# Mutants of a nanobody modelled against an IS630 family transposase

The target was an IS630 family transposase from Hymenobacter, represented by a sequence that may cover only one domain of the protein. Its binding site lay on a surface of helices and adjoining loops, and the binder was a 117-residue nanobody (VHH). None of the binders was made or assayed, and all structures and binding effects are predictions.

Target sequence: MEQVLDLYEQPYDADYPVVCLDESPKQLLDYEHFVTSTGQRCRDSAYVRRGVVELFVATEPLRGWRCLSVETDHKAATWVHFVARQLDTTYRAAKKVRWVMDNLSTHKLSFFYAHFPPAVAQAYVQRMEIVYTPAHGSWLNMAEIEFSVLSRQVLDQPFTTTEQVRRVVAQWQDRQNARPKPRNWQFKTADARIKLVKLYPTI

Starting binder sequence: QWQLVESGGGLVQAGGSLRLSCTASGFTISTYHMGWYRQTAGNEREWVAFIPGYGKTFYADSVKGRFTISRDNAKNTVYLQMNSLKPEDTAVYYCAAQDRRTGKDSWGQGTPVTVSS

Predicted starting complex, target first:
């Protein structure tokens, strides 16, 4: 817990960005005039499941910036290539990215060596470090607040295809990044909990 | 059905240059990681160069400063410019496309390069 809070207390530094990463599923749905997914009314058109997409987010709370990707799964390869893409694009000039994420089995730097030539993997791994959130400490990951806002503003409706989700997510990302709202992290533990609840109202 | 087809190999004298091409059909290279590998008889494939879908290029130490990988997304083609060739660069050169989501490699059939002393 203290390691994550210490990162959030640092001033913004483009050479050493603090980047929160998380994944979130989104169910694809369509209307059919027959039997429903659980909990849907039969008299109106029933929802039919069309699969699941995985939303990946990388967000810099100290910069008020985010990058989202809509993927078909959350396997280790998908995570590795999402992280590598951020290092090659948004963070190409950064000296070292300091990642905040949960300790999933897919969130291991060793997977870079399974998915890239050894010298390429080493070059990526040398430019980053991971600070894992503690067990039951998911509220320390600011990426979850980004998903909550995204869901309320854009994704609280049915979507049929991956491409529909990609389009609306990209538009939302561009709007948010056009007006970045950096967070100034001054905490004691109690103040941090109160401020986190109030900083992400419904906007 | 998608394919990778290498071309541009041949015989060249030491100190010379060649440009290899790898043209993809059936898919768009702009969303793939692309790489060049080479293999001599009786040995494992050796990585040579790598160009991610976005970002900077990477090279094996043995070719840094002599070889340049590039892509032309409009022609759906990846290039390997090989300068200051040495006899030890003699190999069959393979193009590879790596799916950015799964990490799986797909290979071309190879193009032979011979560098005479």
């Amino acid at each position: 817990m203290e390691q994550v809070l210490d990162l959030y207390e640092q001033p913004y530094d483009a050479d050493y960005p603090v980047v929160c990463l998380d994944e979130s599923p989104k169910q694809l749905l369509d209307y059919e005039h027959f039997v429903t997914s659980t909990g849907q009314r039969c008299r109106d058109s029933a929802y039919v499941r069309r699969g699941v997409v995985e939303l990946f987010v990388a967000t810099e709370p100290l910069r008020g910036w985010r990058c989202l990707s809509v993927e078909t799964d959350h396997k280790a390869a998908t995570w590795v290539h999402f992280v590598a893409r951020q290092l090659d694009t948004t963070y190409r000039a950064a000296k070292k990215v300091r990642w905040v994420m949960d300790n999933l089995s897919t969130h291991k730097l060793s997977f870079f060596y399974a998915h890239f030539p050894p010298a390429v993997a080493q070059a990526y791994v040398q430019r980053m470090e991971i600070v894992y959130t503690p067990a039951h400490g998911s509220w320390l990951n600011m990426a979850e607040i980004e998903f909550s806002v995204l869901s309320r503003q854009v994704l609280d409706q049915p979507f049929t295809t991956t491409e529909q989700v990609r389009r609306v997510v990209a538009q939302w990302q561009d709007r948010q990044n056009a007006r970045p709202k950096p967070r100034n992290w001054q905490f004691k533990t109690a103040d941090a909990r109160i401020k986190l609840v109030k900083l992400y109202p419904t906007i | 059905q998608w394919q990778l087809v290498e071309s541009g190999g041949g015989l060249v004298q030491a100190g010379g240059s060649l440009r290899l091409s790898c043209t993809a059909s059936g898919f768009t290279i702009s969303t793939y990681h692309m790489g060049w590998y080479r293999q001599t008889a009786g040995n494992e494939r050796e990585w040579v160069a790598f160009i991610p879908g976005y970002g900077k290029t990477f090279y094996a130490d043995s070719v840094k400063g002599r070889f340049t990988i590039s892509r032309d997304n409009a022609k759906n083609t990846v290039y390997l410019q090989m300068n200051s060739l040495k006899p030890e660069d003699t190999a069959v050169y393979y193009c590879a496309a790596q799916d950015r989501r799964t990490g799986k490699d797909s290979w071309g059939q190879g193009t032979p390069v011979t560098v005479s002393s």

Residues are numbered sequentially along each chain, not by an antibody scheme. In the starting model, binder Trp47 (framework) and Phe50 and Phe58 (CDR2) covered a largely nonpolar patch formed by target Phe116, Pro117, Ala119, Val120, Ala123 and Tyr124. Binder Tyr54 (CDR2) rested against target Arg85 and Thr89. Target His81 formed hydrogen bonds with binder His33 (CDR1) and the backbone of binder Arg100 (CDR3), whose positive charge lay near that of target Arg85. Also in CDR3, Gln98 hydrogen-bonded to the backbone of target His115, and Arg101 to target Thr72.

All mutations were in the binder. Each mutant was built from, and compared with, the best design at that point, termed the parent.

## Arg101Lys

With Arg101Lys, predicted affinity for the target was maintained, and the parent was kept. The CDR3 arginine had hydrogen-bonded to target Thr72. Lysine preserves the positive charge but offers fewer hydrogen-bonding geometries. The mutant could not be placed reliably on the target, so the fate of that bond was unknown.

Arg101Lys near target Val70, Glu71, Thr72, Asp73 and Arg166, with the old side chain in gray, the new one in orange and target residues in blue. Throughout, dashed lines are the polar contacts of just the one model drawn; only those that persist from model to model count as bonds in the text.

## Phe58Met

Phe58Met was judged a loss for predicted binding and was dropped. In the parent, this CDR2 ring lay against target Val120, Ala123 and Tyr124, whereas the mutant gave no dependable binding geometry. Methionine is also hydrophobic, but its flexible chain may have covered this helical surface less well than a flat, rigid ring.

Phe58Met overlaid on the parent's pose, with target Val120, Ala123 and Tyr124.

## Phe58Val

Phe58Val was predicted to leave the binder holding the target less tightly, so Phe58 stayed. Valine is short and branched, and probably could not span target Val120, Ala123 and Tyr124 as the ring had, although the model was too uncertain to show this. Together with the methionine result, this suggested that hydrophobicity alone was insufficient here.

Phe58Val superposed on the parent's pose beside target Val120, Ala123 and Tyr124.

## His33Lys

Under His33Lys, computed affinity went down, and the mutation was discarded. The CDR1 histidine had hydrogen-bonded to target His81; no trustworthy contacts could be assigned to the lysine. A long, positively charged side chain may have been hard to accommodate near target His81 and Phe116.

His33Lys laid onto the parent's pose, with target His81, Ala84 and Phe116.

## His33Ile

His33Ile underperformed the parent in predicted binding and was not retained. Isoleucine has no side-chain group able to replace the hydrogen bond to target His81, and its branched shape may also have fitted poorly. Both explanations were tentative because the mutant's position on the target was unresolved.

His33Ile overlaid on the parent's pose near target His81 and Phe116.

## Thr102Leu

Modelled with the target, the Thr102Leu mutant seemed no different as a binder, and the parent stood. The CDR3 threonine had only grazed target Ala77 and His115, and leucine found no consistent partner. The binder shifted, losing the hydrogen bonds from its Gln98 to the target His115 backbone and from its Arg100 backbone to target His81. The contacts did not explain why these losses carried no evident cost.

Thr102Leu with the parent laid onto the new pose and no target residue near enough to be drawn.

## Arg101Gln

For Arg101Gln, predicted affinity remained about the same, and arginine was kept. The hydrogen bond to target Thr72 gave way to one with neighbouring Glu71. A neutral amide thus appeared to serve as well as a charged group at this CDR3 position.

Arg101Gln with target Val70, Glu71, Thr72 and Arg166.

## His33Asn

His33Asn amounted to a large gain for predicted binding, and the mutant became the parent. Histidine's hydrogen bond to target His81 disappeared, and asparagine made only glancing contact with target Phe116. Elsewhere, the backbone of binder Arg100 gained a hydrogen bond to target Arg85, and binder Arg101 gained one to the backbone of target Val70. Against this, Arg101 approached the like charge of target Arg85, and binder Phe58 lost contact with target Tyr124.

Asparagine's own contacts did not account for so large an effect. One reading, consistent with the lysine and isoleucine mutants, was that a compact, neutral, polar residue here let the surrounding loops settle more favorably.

= = = = = = =

* [PROBLEM DETAILS]: Could you retype exactly the lines above, starting at the line that contains "Thr102Leu with the" and ending at the line that contains "His33Asn amounted to", and nothing more?

* [REPLY]:
Thr102Leu with the parent laid onto the new pose and no target residue near enough to be drawn.

## Arg101Gln

For Arg101Gln, predicted affinity remained about the same, and arginine was kept. The hydrogen bond to target Thr72 gave way to one with neighbouring Glu71. A neutral amide thus appeared to serve as well as a charged group at this CDR3 position.

Arg101Gln with target Val70, Glu71, Thr72 and Arg166.

## His33Asn

His33Asn amounted to a large gain for predicted binding, and the mutant became the parent. Histidine's hydrogen bond to target His81 disappeared, and asparagine made only glancing contact with target Phe116. Elsewhere, the backbone of binder Arg100 gained a hydrogen bond to target Arg85, and binder Arg101 gained one to the backbone of target Val70. Against this, Arg101 approached the like charge of target Arg85, and binder Phe58 lost contact with target Tyr124.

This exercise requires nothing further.